The DM can't break this rule without cheating.
A "true neutral" GM will never happen due to the fact that GMs are humans, not machines. Maybe you're VERY good at it, but I'm willing to wager when there are moments when you're partial to your giant monster and smile as he bashes your PC's heads in. Likewise I'm betting there are moments where a good play by a player will make you chuckle.
Impartiality to the numbers? Very doable. But the goal of every game is to have fun, as such, your impartiality should be, at best, utilitarian. Be as impartial as possible, until you realize that just because the game says that X should happen because Y just happened, it's going to make for a very bad gameplay experience.
ie: In WoW on a pvp server, you WILL get griefed. Because they rules say that they can and there's nothing you can do about it because you're too low level. To take this to D&D, an arch-demon from the 9th circle of hell can show up and massacre your lvl2 party because they happened to kill a young succubus he was about to get it on with. This however, is dumb and not fun. Therefore, most high-powered monsters show up, do something flashy, taunt the players, laugh and then run away. Which is generally considered to be fun.
So yes, I agree you should stay impartial to the numbers, but only as long as you are not remaining impartial to goal of the game, which is to maximize fun.
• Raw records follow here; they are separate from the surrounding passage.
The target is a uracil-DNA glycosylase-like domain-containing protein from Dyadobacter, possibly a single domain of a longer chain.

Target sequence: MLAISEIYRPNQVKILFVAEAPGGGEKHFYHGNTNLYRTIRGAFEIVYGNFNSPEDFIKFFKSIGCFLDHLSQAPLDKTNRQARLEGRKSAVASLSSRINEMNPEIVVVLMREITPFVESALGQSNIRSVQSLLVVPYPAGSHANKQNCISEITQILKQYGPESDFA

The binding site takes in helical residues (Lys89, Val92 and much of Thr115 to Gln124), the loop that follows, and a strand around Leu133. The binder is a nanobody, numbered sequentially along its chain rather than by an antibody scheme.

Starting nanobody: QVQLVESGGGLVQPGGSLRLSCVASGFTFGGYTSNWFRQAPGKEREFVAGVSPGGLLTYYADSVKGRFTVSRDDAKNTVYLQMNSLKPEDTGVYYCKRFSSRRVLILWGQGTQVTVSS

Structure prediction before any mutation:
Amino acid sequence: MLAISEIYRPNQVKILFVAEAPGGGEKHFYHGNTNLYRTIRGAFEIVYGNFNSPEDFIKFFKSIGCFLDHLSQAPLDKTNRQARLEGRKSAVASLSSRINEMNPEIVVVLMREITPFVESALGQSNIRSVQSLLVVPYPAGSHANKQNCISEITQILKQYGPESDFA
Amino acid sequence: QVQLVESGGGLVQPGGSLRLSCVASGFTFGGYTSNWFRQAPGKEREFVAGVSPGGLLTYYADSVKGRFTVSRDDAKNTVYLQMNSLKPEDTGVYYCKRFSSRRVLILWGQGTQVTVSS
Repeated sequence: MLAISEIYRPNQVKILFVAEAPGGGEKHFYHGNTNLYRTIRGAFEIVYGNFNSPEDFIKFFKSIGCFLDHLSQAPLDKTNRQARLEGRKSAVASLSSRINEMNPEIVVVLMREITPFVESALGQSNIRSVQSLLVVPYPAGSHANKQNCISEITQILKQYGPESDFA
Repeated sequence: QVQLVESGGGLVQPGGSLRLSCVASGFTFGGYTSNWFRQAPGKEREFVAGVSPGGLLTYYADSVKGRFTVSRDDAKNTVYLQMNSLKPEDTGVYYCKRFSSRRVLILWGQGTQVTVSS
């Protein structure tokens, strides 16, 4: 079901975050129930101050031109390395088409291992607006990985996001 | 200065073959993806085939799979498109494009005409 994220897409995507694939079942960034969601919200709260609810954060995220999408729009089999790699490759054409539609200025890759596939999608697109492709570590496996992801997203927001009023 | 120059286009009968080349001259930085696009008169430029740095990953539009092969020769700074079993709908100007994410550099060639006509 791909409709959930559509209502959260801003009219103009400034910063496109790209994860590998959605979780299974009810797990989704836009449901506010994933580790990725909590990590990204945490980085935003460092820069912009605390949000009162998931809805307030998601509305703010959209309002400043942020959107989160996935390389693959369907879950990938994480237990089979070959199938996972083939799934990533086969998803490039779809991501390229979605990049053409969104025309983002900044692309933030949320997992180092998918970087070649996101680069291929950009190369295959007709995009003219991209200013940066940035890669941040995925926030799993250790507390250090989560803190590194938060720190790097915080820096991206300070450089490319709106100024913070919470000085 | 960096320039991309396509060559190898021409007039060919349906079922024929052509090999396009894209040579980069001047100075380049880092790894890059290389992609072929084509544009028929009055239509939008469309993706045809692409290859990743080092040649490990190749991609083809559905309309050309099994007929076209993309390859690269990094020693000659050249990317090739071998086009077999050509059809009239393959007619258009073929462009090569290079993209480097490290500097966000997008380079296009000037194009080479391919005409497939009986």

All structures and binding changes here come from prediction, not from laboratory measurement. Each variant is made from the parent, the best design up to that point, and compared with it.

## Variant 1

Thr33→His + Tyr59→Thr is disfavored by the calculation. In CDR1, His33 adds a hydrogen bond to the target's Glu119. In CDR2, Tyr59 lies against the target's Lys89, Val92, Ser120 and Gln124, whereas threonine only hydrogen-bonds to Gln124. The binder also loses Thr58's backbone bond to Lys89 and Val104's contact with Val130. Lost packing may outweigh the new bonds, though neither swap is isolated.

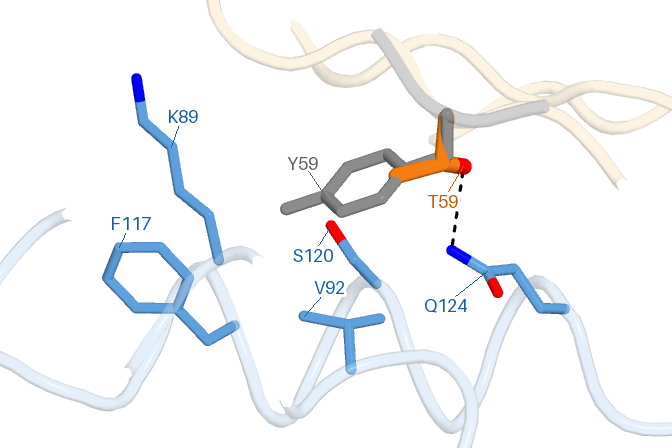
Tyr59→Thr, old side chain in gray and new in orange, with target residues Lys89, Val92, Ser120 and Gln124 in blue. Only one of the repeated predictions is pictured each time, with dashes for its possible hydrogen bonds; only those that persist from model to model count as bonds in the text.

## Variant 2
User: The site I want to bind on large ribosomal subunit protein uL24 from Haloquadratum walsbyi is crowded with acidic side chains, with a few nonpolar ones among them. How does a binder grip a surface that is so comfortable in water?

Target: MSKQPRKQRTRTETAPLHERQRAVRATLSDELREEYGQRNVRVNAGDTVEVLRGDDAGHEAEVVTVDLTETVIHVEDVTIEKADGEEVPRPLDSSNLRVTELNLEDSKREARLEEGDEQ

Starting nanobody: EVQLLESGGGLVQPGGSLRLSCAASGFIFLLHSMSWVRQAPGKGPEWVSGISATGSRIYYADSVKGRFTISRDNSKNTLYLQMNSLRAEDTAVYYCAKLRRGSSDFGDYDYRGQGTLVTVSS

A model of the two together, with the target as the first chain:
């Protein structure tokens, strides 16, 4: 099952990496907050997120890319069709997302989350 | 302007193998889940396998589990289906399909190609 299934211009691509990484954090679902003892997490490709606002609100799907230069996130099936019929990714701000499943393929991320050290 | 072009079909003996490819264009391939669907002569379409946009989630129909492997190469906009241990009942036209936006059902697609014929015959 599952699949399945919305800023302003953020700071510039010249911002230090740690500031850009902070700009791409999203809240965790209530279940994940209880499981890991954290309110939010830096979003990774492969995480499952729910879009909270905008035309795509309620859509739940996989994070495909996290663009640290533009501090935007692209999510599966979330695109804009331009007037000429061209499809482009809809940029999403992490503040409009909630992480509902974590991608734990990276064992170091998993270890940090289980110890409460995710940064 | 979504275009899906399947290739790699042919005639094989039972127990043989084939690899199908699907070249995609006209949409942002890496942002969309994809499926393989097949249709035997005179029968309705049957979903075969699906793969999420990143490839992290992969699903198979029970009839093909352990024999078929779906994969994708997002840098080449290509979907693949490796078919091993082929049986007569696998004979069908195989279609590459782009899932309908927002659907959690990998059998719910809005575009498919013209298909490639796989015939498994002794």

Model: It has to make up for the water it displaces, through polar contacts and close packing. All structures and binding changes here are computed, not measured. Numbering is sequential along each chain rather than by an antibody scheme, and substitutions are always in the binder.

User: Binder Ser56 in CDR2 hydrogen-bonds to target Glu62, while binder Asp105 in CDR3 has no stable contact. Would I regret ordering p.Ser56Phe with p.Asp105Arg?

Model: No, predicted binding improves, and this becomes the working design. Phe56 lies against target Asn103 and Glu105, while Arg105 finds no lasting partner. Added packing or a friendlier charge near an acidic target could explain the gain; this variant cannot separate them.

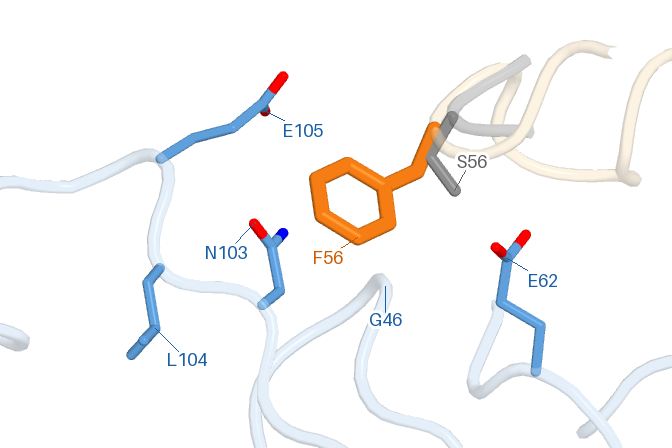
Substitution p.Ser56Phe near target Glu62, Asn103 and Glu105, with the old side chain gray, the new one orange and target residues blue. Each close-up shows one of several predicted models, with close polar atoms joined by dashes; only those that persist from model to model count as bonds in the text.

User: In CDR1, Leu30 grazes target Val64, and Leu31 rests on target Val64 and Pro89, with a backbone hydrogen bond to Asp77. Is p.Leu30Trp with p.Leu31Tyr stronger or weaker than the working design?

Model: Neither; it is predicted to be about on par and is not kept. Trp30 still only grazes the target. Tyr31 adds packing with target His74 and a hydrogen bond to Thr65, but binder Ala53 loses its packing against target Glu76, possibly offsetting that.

The goal of the games you're comparing are quite different. In sports like baseball or football, the goal of the game is to play to win, not just have fun or have a shared experience. The rules are, therefore, much more important to provide a fair game so that the win is determined by pitting skill vs skill, not skill vs superior ability to cheat the rules.
Originally, "winning" was fun, sports were more friendly competition and less hardcore money-grabs.
The goal of a role playing game isn't to win. Aside from various tournaments, there's no competition between players that will determine "a winner". There's no need for as much strict adherence to hard rules to provide fairness unblemished by a player gaining an advantage or two.
Well, to an extent the goal is to win. The players are trying to overcome the challenges, and the DM is trying to overcome the players with the challenges. But it's a much friendlier competition, and yes, competition can, and IMO should exist between players. ie: the Gimli-Legolas orc-killing competition.
There's also the nature of the game. The nature of most sports is determined by what the rules define the sport to be. How do you tell who wins in baseball? The rules tell you exactly how you can score.
In RPGs, the players take on the roles of avatars interaction with a fictional world but real from the avatar's perspective where they can do pretty much anything they want within their defined powers and free wills. They're not constrained within a certain playing area, to particular game durations or innings, to limited forms of contact with other game participants. The rules have to be treated as incomplete and open-ended. They may not be able to completely define how an avatar's action would play out, hence, the flexibility a player or GM has to determine the downstream events that unfold from a PC action, overruling written rules as necessary to do it (and the accolades they get if they do a clever job at it).
I agree, I think generally the group(DM included) is victorious in the game provided that everyone had a good time.